Игорь поморщился против воли. Обоняние осталось обостренным, вампирским.
— Иди ты, — сказал он вяло.
Нет, страха тоже не было. Даже того, правильного, который зовется инстинктом самосохранения. Совсем плохо дело. Он попробовал вызвать его в себе нарочно. Представить себе всеобъемлющую боль, вообразить, как кожа трескается, словно шкурка сосиски… Полный крах. Воображение наткнулось на иглы памяти и с легким "Пуфффффф" сдулось.
Он знал разные виды боли. В лицо и по имени. Были переломы, ожоги, разнообразные ушибы — все, без чего не обходится жизнь каскадера. Была попытка разом все закончить — с негодными средствами, как он понял в ближайший час. И были однажды бетонные стены подвала, и серебряные иглы в нервных узлах, и ровный, холодный голос, обещающий избавление от боли — в обмен на имя инициатора. Жизнь. Ему оставят жизнь. По закону только инициатор подлежал казни — но кто-то должен был занять его место в клане, а кто-то — место занявшего. Метил ли палач на место Милены? Светило ли Игорю место палача? Что ему обещали? Он не помнил. Ван Хельсинг был прав: варки плохо переносят боль, даже если умели это при жизни — а трансформированное тело можно терзать почти бесконечно, если знать меру. Он сорвал голос в крике, он умолял, рыдал, врал, изворачивался, выторговывая секунды без боли. Но имени Милены он так и не назвал. Его в конце концов оставили в покое — наедине с собой и Жаждой. Он сделал хуже только сам себе, сказали ему. Его стимулировали, чтобы немного, на сутки-другие, ускорить следствие. Но потерять это время — не так уж страшно. Инициатор будет найден в ходе других следственных операций, или выдаст себя побегом, или, в крайнем случае, Жажда доконает новоиспеченного вампира.
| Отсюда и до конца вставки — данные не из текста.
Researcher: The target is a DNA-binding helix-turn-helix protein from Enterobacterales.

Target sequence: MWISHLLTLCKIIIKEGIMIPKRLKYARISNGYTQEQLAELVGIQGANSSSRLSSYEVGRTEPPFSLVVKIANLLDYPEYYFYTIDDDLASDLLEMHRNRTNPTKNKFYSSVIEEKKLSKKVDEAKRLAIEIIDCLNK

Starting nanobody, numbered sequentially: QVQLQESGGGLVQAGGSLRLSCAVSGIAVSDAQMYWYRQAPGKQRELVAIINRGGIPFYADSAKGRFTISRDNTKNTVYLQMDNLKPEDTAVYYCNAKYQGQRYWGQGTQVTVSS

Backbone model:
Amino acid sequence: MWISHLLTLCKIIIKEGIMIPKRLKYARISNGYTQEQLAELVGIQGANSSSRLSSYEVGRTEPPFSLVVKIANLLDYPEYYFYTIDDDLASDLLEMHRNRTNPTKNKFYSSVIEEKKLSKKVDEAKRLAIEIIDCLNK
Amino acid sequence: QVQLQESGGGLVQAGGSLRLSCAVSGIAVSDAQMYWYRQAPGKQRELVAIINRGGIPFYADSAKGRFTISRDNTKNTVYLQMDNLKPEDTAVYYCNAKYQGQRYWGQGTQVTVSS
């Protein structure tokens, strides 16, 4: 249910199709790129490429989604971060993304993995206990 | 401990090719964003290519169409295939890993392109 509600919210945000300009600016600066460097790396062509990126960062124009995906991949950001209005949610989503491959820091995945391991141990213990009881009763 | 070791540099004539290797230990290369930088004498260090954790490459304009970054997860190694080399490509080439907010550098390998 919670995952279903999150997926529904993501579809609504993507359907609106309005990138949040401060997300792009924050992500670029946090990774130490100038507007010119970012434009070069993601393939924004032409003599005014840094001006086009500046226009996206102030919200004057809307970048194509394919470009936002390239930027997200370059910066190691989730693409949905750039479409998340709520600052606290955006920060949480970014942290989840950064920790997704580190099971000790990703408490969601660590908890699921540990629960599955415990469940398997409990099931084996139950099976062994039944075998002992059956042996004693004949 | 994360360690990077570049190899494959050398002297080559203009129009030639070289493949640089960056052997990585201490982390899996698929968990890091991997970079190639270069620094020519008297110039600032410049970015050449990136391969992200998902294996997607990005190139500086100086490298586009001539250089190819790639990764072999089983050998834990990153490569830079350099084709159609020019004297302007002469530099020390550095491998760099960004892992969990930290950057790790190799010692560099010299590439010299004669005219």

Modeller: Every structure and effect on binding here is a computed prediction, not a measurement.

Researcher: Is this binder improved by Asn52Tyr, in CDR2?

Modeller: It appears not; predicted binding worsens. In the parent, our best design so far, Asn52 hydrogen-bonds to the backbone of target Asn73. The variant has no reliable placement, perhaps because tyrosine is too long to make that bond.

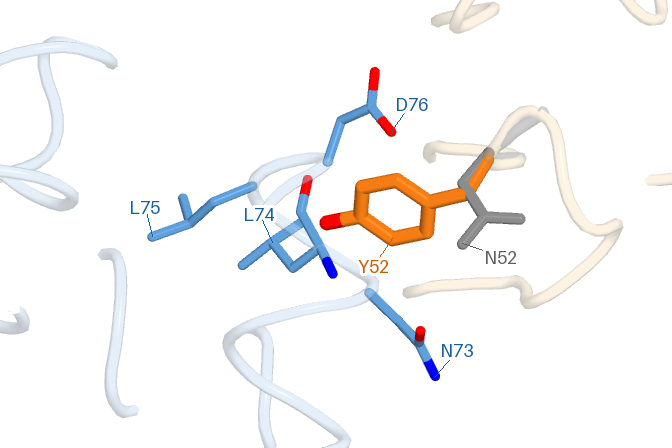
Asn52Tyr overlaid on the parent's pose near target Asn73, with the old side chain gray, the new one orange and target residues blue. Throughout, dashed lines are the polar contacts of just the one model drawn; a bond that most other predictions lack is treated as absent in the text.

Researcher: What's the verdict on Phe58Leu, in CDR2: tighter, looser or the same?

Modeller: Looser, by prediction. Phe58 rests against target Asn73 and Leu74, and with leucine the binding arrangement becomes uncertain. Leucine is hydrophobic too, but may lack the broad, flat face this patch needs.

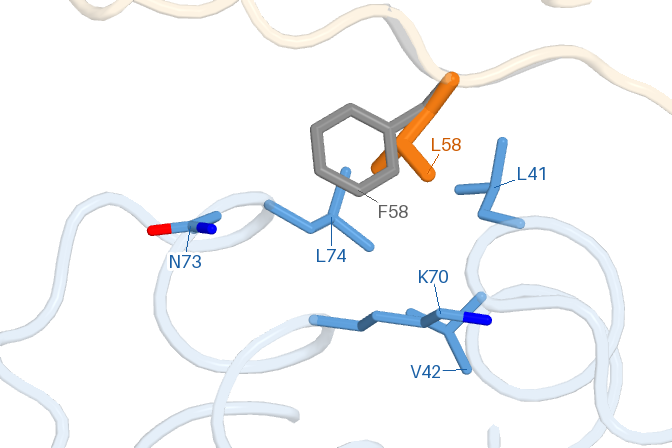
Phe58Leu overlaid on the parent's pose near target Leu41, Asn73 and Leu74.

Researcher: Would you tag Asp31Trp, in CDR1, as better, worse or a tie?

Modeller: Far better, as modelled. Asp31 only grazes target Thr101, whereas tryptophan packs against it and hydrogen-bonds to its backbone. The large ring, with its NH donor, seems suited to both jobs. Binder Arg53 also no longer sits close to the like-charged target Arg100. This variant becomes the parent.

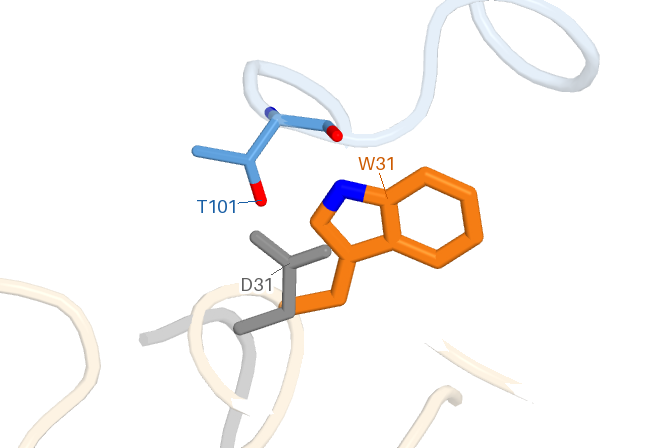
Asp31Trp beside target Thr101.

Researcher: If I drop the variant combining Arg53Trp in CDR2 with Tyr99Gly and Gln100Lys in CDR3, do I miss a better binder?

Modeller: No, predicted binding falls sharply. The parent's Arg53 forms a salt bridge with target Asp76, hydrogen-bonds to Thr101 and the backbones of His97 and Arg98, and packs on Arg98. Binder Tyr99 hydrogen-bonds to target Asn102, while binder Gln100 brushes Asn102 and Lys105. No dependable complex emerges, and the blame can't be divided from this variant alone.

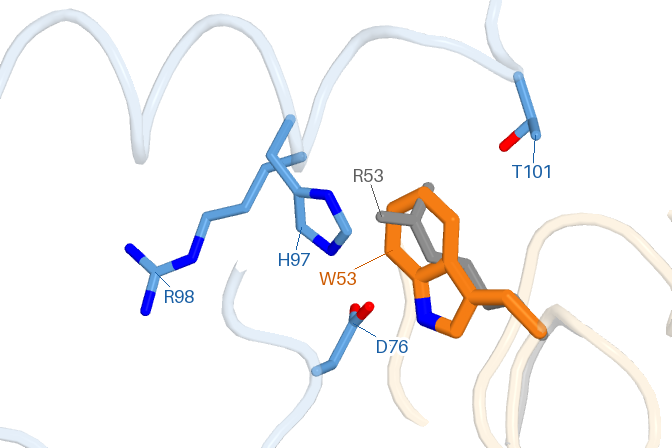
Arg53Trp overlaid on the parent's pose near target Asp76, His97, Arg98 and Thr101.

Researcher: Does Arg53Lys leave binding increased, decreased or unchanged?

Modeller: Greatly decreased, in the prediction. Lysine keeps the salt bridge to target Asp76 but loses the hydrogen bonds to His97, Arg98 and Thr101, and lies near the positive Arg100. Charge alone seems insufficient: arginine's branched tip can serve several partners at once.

Жажда пришла, и он бился в железных путах, раздирая губы о стальные "удила" и не находя вкуса в собственной крови. И не с кем было заговорить, некому выкрикнуть имя — даже если бы он и хотел. Хотел ли? Мысль такая приходила в голову, да что там — не покидала…
Всю жизнь ему говорили, что он — слабовольная размазня. Родители, учителя, тренеры… Он верил. Это была правда. Он всегда ломался на однообразной рутине учебы, работы… И там, тогда — он знал: сдастся и расскажет. В конце концов сдастся и расскажет. И тянул, тянул — минуту, две, три, час… да, конечно, только не в эту секунду и не в следующую — и не знал, что так она и выглядит, воля.
У него же ее не было.
Так или иначе, теперь все будет быстрее, чем тогда. Потерпи. Я скоро. Я не могу вывести тебя, как ты меня, но я могу остаться с тобой…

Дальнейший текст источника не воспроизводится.